This paper presents the results of a simulation study to evaluate the effects of gas-water fracture relative permeabilities on post-fracture performance for a well stimulated with a water-frac. More specifically, we investigate the effects of the fracture relative permeability curve shape on both short-term and long-term post-fracture production performance. We utilize a reservoir flow simulator coupled with a geomechanical model which allows us to account for fracture growth during the stimulation treatment and to model realistic fluid distributions in both the reservoir and fracture. We also incorporate new fracture relative (gas-water) permeability data measured in the laboratory for a range of proppant types. Unlike many previous studies that simply assume a linear shape, the new measured fracture relative permeability data are quite non-linear.
We compare short-term fracture cleanup and long-term water-frac production performance using both the measured non-linear as well as hypothetical linear gas-water fracture relative permeability curves. Generally, the non-linear relative permeability data---combined with low initial absolute fracture conductivities---create very low effective fracture conductivities to gas and cause ineffective fracture cleanup. Although fractures with high absolute conductivities clean up more effectively, we still observe significant residual water saturations---even after several hundred days of production. We also observe differences in the longer-term production performance caused by residual fracture water saturations that are much higher than originally thought. Finally, we assess the effects of relative permeability curve shape on post-fracture diagnostics using pressure transient testing.

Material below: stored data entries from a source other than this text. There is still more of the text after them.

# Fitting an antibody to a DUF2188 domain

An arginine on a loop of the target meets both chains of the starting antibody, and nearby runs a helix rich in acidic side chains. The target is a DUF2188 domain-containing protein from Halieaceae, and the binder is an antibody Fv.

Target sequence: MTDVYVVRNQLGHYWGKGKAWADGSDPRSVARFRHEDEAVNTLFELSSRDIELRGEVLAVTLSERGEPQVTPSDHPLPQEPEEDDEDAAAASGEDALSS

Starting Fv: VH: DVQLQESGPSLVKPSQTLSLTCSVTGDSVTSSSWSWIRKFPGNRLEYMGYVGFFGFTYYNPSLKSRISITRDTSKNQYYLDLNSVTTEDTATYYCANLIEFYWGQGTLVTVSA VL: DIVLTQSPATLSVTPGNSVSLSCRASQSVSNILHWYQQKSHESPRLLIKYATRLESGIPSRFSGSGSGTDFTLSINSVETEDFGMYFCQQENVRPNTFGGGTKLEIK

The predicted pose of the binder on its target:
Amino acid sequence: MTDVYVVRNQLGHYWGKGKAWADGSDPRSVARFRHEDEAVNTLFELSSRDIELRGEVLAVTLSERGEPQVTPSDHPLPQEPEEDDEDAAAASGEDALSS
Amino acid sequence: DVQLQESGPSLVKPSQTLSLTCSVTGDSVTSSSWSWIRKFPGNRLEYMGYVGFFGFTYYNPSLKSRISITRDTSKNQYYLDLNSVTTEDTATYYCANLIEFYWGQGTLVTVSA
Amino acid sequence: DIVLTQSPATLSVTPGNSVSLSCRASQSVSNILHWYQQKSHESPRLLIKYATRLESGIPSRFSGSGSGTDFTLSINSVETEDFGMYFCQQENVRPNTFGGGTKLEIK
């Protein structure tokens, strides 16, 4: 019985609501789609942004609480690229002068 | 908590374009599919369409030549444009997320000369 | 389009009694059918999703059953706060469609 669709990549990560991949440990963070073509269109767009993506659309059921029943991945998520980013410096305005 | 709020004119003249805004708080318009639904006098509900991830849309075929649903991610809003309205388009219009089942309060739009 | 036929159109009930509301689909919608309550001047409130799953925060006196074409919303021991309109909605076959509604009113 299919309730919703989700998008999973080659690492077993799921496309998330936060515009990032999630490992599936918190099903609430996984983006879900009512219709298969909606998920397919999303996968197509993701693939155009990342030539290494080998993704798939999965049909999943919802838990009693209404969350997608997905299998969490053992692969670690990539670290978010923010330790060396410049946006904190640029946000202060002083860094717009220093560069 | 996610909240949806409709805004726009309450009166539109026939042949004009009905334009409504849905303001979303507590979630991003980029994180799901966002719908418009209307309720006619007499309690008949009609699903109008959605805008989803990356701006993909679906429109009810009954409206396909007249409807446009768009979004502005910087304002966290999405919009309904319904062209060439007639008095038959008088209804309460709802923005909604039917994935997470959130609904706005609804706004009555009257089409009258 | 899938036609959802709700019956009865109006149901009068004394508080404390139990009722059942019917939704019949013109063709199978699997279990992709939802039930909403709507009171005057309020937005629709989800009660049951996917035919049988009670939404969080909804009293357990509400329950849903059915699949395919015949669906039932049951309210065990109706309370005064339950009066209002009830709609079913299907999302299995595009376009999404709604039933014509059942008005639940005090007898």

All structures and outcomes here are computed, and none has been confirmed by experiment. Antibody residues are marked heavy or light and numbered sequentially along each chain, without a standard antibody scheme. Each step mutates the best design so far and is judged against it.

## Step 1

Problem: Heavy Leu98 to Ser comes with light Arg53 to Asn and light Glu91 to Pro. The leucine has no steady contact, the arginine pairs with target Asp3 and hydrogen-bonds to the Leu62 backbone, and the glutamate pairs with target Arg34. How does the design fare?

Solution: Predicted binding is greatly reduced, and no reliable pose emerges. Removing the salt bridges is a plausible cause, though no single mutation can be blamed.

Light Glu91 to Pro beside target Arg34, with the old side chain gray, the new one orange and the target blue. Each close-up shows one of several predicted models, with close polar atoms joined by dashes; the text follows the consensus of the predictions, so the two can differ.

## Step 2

Evaluation of simulated pressure buildup tests suggests the computed fracture half-lengths are essentially equal to the model inputs, but the computed effective fracture conductivities are much lower.
Wells producing from tight gas sands require hydraulic fracturing to achieve economic rates and to maximize ultimate recoveries. Depending on the type and size of the treatment, hydraulic fracturing may be expensive---often representing a significant percentage of the total completion costs. Since the economic viability of wells completed in tight gas sands depends on minimizing costs, then it is essential that we optimize fracture treatments---i.e., find the proper balance between stimulation costs and well productivity. A key component in achieving the optimum stimulation treatment is the creation of high effective fracture conductivity to gas.
Several previous studies have demonstrated the importance of high effective fracture conductivity on well performance. Montgomery, et al. and Sherman, et al. suggest low effective fracture conductivities will result in low recoveries of fracturing fluids and an associated increase in fracturing fluid damage[3,4] to the reservoir, especially in tight gas sands with low or immobile connate water saturations. Furthermore, Soliman and Hunt showed the fracture conductivity required to clean up a fracture effectively is often much higher than is necessary to recover the gas. Therefore, we conclude that optimum fracture treatments must focus on creating sufficient effective fracture conductivity during both short-term cleanup and long-term production. [6–8]
Early hydraulic fracture treatments utilized polymer gel fluids with large proppant concentrations in an attempt to create long, highly conductive fractures. Although excellent for transporting proppant, the gels often damaged both the formation and fracture, thereby creating low effective fracture conductivities. Moreover, conventional gel treatments are very expensive. Under these conditions, minimal effective stimulation may be achieved---sometimes resulting in sub-economic or even uneconomic wells.